## [EXERCISE AIM]
In full and without change, retype the records.
━━━━━━━━
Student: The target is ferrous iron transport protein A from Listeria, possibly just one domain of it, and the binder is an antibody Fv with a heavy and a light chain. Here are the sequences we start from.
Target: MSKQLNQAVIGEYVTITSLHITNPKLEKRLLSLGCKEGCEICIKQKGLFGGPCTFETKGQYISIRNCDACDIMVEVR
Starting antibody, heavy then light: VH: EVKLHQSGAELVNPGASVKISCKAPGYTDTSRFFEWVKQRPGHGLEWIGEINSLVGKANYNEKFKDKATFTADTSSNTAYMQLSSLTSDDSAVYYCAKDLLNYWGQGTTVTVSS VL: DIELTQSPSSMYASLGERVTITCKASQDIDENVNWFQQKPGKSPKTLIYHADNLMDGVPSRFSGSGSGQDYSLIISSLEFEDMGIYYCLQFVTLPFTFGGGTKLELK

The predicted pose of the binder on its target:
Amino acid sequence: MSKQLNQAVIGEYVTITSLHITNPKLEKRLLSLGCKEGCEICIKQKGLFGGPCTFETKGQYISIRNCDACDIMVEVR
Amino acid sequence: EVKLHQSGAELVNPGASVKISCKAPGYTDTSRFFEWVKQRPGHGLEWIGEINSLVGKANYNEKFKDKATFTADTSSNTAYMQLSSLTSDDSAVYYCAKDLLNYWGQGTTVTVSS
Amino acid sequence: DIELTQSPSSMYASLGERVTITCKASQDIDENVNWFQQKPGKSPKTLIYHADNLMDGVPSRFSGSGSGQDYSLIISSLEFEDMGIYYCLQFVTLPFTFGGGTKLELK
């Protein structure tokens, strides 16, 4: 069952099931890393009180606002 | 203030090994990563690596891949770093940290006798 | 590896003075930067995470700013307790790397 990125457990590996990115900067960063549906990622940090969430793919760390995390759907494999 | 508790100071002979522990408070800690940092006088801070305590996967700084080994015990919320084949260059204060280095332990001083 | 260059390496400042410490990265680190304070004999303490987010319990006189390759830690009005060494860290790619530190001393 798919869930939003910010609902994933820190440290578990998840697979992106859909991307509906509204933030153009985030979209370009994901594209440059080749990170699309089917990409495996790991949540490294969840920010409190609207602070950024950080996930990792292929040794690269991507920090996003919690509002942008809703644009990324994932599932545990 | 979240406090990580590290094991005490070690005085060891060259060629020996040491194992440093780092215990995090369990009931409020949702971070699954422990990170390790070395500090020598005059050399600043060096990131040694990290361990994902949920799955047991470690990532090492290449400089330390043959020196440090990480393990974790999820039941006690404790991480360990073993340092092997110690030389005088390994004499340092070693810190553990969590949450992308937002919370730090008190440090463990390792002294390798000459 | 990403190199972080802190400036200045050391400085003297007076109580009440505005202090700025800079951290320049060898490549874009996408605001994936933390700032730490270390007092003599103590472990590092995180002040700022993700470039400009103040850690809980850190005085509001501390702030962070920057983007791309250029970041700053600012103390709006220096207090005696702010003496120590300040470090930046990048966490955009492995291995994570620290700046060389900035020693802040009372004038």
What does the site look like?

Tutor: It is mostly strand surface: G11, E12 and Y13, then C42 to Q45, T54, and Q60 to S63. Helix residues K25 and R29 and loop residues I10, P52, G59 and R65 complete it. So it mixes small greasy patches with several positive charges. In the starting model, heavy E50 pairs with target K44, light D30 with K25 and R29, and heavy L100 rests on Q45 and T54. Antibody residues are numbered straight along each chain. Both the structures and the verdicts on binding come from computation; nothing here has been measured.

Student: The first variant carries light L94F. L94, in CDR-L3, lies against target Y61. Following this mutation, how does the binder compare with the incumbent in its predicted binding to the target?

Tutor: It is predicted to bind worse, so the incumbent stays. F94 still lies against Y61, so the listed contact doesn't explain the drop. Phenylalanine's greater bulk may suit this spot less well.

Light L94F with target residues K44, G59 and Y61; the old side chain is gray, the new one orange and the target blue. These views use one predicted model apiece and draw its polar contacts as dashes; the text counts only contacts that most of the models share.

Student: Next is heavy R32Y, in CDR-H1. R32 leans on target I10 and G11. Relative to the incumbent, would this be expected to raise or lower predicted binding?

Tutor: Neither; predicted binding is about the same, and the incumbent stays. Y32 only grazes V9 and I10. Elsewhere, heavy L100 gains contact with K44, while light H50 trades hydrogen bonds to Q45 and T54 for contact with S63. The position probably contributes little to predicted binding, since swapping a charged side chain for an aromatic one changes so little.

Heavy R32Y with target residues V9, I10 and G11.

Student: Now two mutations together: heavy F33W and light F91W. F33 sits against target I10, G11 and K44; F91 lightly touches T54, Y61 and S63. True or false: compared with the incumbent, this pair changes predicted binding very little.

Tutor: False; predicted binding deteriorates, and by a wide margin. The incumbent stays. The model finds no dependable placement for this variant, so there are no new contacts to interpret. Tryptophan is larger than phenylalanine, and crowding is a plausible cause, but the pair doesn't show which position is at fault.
━━━━━━━━
## [RESPONSE AREA]
Student: The target is ferrous iron transport protein A from Listeria, possibly just one domain of it, and the binder is an antibody Fv with a heavy and a light chain. Here are the sequences we start from.
Target: MSKQLNQAVIGEYVTITSLHITNPKLEKRLLSLGCKEGCEICIKQKGLFGGPCTFETKGQYISIRNCDACDIMVEVR
Starting antibody, heavy then light: VH: EVKLHQSGAELVNPGASVKISCKAPGYTDTSRFFEWVKQRPGHGLEWIGEINSLVGKANYNEKFKDKATFTADTSSNTAYMQLSSLTSDDSAVYYCAKDLLNYWGQGTTVTVSS VL: DIELTQSPSSMYASLGERVTITCKASQDIDENVNWFQQKPGKSPKTLIYHADNLMDGVPSRFSGSGSGQDYSLIISSLEFEDMGIYYCLQFVTLPFTFGGGTKLELK

The predicted pose of the binder on its target:
Amino acid sequence: MSKQLNQAVIGEYVTITSLHITNPKLEKRLLSLGCKEGCEICIKQKGLFGGPCTFETKGQYISIRNCDACDIMVEVR
Amino acid sequence: EVKLHQSGAELVNPGASVKISCKAPGYTDTSRFFEWVKQRPGHGLEWIGEINSLVGKANYNEKFKDKATFTADTSSNTAYMQLSSLTSDDSAVYYCAKDLLNYWGQGTTVTVSS
Amino acid sequence: DIELTQSPSSMYASLGERVTITCKASQDIDENVNWFQQKPGKSPKTLIYHADNLMDGVPSRFSGSGSGQDYSLIISSLEFEDMGIYYCLQFVTLPFTFGGGTKLELK
């Protein structure tokens, strides 16, 4: 069952099931890393009180606002 | 203030090994990563690596891949770093940290006798 | 590896003075930067995470700013307790790397 990125457990590996990115900067960063549906990622940090969430793919760390995390759907494999 | 508790100071002979522990408070800690940092006088801070305590996967700084080994015990919320084949260059204060280095332990001083 | 260059390496400042410490990265680190304070004999303490987010319990006189390759830690009005060494860290790619530190001393 798919869930939003910010609902994933820190440290578990998840697979992106859909991307509906509204933030153009985030979209370009994901594209440059080749990170699309089917990409495996790991949540490294969840920010409190609207602070950024950080996930990792292929040794690269991507920090996003919690509002942008809703644009990324994932599932545990 | 979240406090990580590290094991005490070690005085060891060259060629020996040491194992440093780092215990995090369990009931409020949702971070699954422990990170390790070395500090020598005059050399600043060096990131040694990290361990994902949920799955047991470690990532090492290449400089330390043959020196440090990480393990974790999820039941006690404790991480360990073993340092092997110690030389005088390994004499340092070693810190553990969590949450992308937002919370730090008190440090463990390792002294390798000459 | 990403190199972080802190400036200045050391400085003297007076109580009440505005202090700025800079951290320049060898490549874009996408605001994936933390700032730490270390007092003599103590472990590092995180002040700022993700470039400009103040850690809980850190005085509001501390702030962070920057983007791309250029970041700053600012103390709006220096207090005696702010003496120590300040470090930046990048966490955009492995291995994570620290700046060389900035020693802040009372004038």
What does the site look like?

Tutor: It is mostly strand surface: G11, E12 and Y13, then C42 to Q45, T54, and Q60 to S63. Helix residues K25 and R29 and loop residues I10, P52, G59 and R65 complete it. So it mixes small greasy patches with several positive charges. In the starting model, heavy E50 pairs with target K44, light D30 with K25 and R29, and heavy L100 rests on Q45 and T54. Antibody residues are numbered straight along each chain. Both the structures and the verdicts on binding come from computation; nothing here has been measured.

Student: The first variant carries light L94F. L94, in CDR-L3, lies against target Y61. Following this mutation, how does the binder compare with the incumbent in its predicted binding to the target?

Tutor: It is predicted to bind worse, so the incumbent stays. F94 still lies against Y61, so the listed contact doesn't explain the drop. Phenylalanine's greater bulk may suit this spot less well.

Light L94F with target residues K44, G59 and Y61; the old side chain is gray, the new one orange and the target blue. These views use one predicted model apiece and draw its polar contacts as dashes; the text counts only contacts that most of the models share.

Student: Next is heavy R32Y, in CDR-H1. R32 leans on target I10 and G11. Relative to the incumbent, would this be expected to raise or lower predicted binding?

Tutor: Neither; predicted binding is about the same, and the incumbent stays. Y32 only grazes V9 and I10. Elsewhere, heavy L100 gains contact with K44, while light H50 trades hydrogen bonds to Q45 and T54 for contact with S63. The position probably contributes little to predicted binding, since swapping a charged side chain for an aromatic one changes so little.

Heavy R32Y with target residues V9, I10 and G11.

Student: Now two mutations together: heavy F33W and light F91W. F33 sits against target I10, G11 and K44; F91 lightly touches T54, Y61 and S63. True or false: compared with the incumbent, this pair changes predicted binding very little.

Tutor: False; predicted binding deteriorates, and by a wide margin. The incumbent stays. The model finds no dependable placement for this variant, so there are no new contacts to interpret. Tryptophan is larger than phenylalanine, and crowding is a plausible cause, but the pair doesn't show which position is at fault.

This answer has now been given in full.